Un giorno, sulla strada, un giovane ci chiese qualcosa da mangiare. Io non sapevo cosa fare, ma un amico del gruppo mi disse: «Compra per lui quello che piace di più a te». Ho fatto così e l’ho dato al giovane, provando una gioia profonda, come se avessi incontrato Gesù.

Da allora ho capito che anche le esperienze di quegli amici erano autentiche. E mi sono convinto che pure io potevo vivere il Vangelo ogni giorno.

Qualcuno degli amici che vivevano così in seminario mi raccontò che aveva frequentato per un anno il Centro di spiritualità di Loppiano, dicendomi che si trattava di una “scuola” di Vangelo vissuto insieme. Avevo il desiderio di fare anch’io tale esperienza. Sapevo che gli altri seminaristi non avrebbero compreso questa scelta e mi avrebbero criticato, ma ho deciso di chiedere ai responsabili del seminario la possibilità di interrompere gli studi e di venire a Loppiano. Infatti, sono convinto che la preparazione al sacerdozio non è fatta solo di sei anni di studio teologico, ma di una realtà profonda di vita secondo il Vangelo che dura per sempre.

Qui si impara l’unità, cuore del Vangelo

E tu, László Gyetkó, vieni dall’Ungheria: come ti trovi in questo Centro di spiritualità di comunione?

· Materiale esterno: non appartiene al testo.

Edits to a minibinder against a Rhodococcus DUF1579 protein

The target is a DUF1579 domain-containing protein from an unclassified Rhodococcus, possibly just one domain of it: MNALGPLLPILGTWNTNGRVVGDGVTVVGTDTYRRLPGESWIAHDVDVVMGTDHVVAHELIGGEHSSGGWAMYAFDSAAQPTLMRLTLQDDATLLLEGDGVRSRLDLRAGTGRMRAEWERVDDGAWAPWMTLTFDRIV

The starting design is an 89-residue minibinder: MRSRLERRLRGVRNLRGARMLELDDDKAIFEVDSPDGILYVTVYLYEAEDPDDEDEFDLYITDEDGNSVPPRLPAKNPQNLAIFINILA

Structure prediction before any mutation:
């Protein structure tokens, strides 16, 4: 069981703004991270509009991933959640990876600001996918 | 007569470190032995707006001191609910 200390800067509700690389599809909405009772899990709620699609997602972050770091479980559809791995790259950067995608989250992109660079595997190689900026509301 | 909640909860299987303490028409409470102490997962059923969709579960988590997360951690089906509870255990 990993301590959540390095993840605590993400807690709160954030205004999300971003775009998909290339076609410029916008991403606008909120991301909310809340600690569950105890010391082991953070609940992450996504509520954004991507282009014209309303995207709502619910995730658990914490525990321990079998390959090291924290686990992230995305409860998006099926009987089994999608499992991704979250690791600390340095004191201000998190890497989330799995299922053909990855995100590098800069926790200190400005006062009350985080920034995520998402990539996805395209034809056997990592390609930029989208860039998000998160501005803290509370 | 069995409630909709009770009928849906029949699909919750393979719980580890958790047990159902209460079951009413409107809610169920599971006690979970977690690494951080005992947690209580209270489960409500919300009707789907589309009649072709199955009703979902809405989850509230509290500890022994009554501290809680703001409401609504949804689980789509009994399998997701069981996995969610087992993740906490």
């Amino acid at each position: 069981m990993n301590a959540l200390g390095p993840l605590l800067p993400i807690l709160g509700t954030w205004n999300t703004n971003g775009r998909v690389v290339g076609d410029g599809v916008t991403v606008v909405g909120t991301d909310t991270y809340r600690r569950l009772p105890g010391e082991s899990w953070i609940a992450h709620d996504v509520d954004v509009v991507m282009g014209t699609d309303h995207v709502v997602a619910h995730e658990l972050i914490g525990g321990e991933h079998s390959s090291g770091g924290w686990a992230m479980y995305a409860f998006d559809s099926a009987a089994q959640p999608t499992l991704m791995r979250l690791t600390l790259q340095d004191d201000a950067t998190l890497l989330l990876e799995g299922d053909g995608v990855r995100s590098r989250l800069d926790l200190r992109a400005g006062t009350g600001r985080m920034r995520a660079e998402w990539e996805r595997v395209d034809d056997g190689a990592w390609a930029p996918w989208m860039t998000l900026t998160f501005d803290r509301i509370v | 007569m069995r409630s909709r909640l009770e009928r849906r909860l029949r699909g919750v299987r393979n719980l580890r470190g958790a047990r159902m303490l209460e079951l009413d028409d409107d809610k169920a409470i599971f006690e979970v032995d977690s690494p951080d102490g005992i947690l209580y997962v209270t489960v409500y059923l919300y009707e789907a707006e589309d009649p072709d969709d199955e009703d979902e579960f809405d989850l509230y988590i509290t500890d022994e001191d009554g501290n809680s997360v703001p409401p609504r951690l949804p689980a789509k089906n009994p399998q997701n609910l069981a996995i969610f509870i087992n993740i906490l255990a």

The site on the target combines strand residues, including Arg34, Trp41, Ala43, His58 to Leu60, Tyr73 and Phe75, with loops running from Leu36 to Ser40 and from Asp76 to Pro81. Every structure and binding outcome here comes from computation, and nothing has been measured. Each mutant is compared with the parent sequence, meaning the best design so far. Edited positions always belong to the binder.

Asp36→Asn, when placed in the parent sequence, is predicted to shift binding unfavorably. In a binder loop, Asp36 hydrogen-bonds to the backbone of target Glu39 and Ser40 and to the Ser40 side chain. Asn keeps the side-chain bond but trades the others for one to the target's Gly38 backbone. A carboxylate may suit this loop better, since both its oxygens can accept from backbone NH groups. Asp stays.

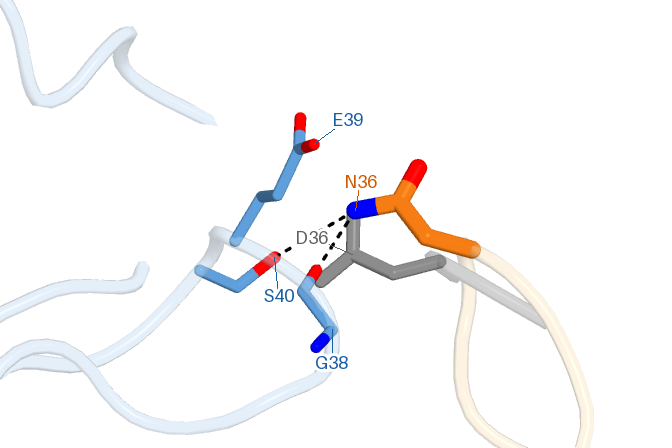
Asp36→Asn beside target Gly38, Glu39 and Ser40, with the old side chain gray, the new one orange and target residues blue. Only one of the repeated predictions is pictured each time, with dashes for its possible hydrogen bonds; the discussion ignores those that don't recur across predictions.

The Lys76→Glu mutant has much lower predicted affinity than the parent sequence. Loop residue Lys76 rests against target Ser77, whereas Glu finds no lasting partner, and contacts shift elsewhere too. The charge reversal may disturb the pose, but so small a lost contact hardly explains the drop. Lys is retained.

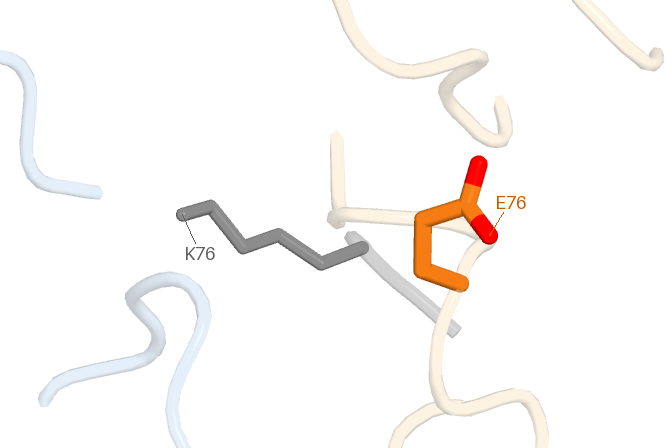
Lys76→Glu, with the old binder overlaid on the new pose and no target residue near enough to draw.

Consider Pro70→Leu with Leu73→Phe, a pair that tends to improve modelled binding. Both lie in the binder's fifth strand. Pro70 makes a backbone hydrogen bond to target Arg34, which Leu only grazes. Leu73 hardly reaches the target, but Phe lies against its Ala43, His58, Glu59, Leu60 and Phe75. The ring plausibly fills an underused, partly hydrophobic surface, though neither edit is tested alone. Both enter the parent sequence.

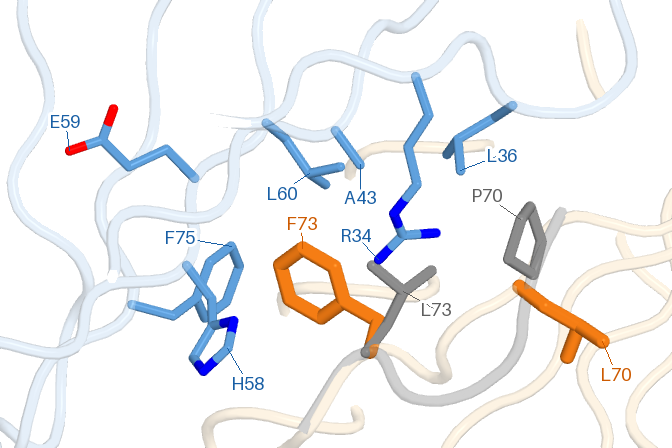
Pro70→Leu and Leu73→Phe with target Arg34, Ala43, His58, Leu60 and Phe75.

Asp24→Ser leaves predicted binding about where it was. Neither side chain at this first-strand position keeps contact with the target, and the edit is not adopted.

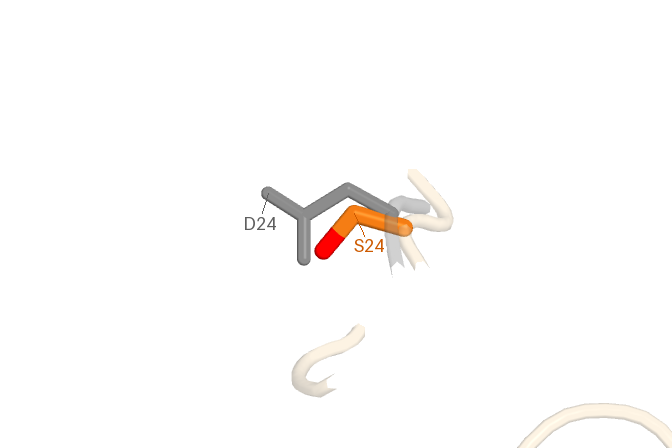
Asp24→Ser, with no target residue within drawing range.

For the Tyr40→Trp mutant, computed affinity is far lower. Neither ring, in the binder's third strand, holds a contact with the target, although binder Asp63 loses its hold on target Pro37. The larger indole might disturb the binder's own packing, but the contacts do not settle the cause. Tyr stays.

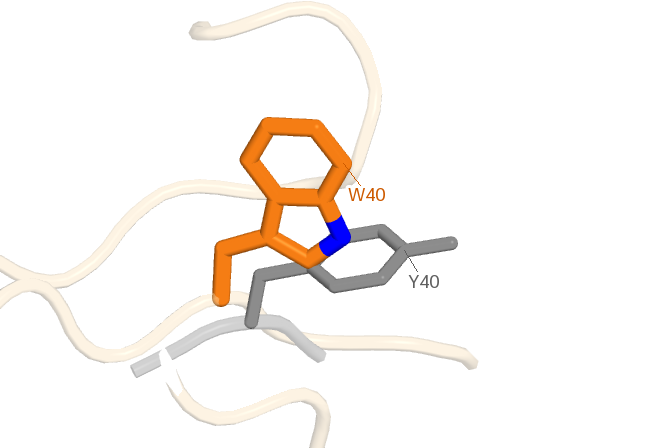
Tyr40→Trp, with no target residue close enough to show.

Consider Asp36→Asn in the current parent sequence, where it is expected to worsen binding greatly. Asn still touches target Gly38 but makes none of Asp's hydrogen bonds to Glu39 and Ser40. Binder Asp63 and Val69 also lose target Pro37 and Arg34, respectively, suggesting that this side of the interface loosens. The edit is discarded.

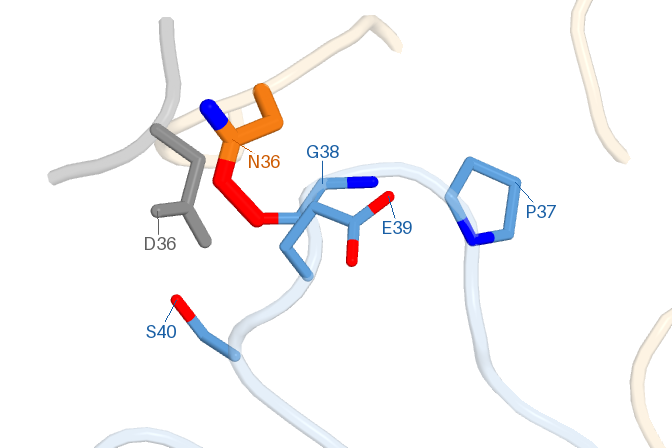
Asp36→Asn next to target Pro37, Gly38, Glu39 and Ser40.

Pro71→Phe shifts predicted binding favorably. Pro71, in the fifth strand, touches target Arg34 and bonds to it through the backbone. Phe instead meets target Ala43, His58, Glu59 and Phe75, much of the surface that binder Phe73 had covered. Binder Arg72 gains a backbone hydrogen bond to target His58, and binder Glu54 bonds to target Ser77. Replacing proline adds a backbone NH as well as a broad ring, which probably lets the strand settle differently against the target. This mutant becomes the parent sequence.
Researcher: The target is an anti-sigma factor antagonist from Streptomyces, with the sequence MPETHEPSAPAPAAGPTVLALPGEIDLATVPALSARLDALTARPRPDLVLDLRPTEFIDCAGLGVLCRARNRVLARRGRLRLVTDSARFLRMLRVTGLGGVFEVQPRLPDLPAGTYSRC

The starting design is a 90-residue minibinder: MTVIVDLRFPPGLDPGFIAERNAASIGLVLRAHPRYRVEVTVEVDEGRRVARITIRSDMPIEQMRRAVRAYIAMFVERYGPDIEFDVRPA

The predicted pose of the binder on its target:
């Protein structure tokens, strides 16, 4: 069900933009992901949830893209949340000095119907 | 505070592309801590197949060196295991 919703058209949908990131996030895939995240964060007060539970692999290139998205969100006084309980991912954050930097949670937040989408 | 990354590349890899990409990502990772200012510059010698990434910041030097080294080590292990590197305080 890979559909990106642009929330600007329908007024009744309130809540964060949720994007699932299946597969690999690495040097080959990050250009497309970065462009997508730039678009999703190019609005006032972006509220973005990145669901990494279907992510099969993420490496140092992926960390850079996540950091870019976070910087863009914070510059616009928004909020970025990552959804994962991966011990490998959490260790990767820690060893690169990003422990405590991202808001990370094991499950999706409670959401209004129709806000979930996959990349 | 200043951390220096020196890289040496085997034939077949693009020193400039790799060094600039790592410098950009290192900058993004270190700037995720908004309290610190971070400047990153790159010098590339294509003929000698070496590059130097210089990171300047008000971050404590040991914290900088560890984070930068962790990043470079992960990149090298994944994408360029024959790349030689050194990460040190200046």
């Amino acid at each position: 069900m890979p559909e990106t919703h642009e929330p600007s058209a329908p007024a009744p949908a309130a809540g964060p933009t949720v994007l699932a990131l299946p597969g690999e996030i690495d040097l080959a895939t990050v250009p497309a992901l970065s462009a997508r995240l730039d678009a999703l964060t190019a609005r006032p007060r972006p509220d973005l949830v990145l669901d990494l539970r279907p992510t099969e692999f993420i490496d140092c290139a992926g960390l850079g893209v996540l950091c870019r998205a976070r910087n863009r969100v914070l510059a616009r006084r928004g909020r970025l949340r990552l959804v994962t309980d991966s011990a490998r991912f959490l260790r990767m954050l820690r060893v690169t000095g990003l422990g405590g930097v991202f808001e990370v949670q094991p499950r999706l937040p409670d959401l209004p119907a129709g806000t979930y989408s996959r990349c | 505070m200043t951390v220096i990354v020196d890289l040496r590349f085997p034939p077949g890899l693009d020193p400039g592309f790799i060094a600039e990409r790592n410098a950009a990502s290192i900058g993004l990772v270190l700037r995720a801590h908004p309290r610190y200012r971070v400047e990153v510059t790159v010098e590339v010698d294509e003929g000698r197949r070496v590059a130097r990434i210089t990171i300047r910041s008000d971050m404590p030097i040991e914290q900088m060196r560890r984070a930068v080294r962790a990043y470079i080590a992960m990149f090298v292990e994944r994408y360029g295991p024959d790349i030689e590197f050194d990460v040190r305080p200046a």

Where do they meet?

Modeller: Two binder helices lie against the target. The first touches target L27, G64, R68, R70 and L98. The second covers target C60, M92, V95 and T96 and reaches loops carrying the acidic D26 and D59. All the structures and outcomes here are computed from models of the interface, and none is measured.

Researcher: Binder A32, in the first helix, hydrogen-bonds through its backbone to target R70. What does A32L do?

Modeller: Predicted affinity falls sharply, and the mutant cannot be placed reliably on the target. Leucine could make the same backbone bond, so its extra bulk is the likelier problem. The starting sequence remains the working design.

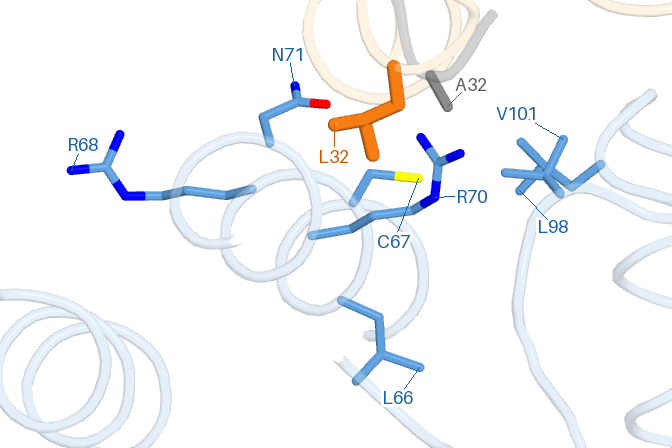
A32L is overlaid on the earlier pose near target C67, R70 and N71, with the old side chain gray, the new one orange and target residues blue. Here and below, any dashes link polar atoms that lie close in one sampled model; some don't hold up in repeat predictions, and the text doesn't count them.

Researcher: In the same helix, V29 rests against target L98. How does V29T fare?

Sono contento, ma è anche un grande cambiamento nella mia vita, perché si tratta proprio di un’esperienza di quell’“unità trinitaria” che Gesù ha chiesto al Padre per noi («che siano uno come tu ed io siamo uno»), cioè di amore fraterno nella reciprocità: imparare a dare e a ricevere. Ho capito che alla base di tutto ci deve essere l’amore reciproco: prima di lavorare, prima di pregare, prima di qualsiasi altra cosa; e questo è stato molto nuovo per me.

Che cosa significa per te fare un’esperienza così intensa di questa realtà che costituisce il cuore del Vangelo e pertanto della vita cristiana?

Ho sperimentato che ciascuno ha qualcosa di prezioso da dare. Vivendo il “date e vi sarà dato”, ho sperimentato che ricevo sempre di più di quanto sono capace di dare.

Una volta sono arrivati degli ospiti e ricorreva anche il compleanno di uno di noi. Abbiamo fatto una festa, dove io mi sono impegnato al massimo nell’organizzazione e anche gli altri davano il meglio di sé. Mi ha sorpreso vedere la festa che ne è uscita: molto più bella di quella che potevo fare o pensare. L’unità è proprio una forza! Lo si può sperimentare costantemente in ogni ambito della vita.

Entriamo nel concreto…

Jojo Unlayao, tu sei delle Filippine. Ci puoi raccontare un fatto che faccia vedere cosa significa per te la vita secondo il comandamento di Gesù?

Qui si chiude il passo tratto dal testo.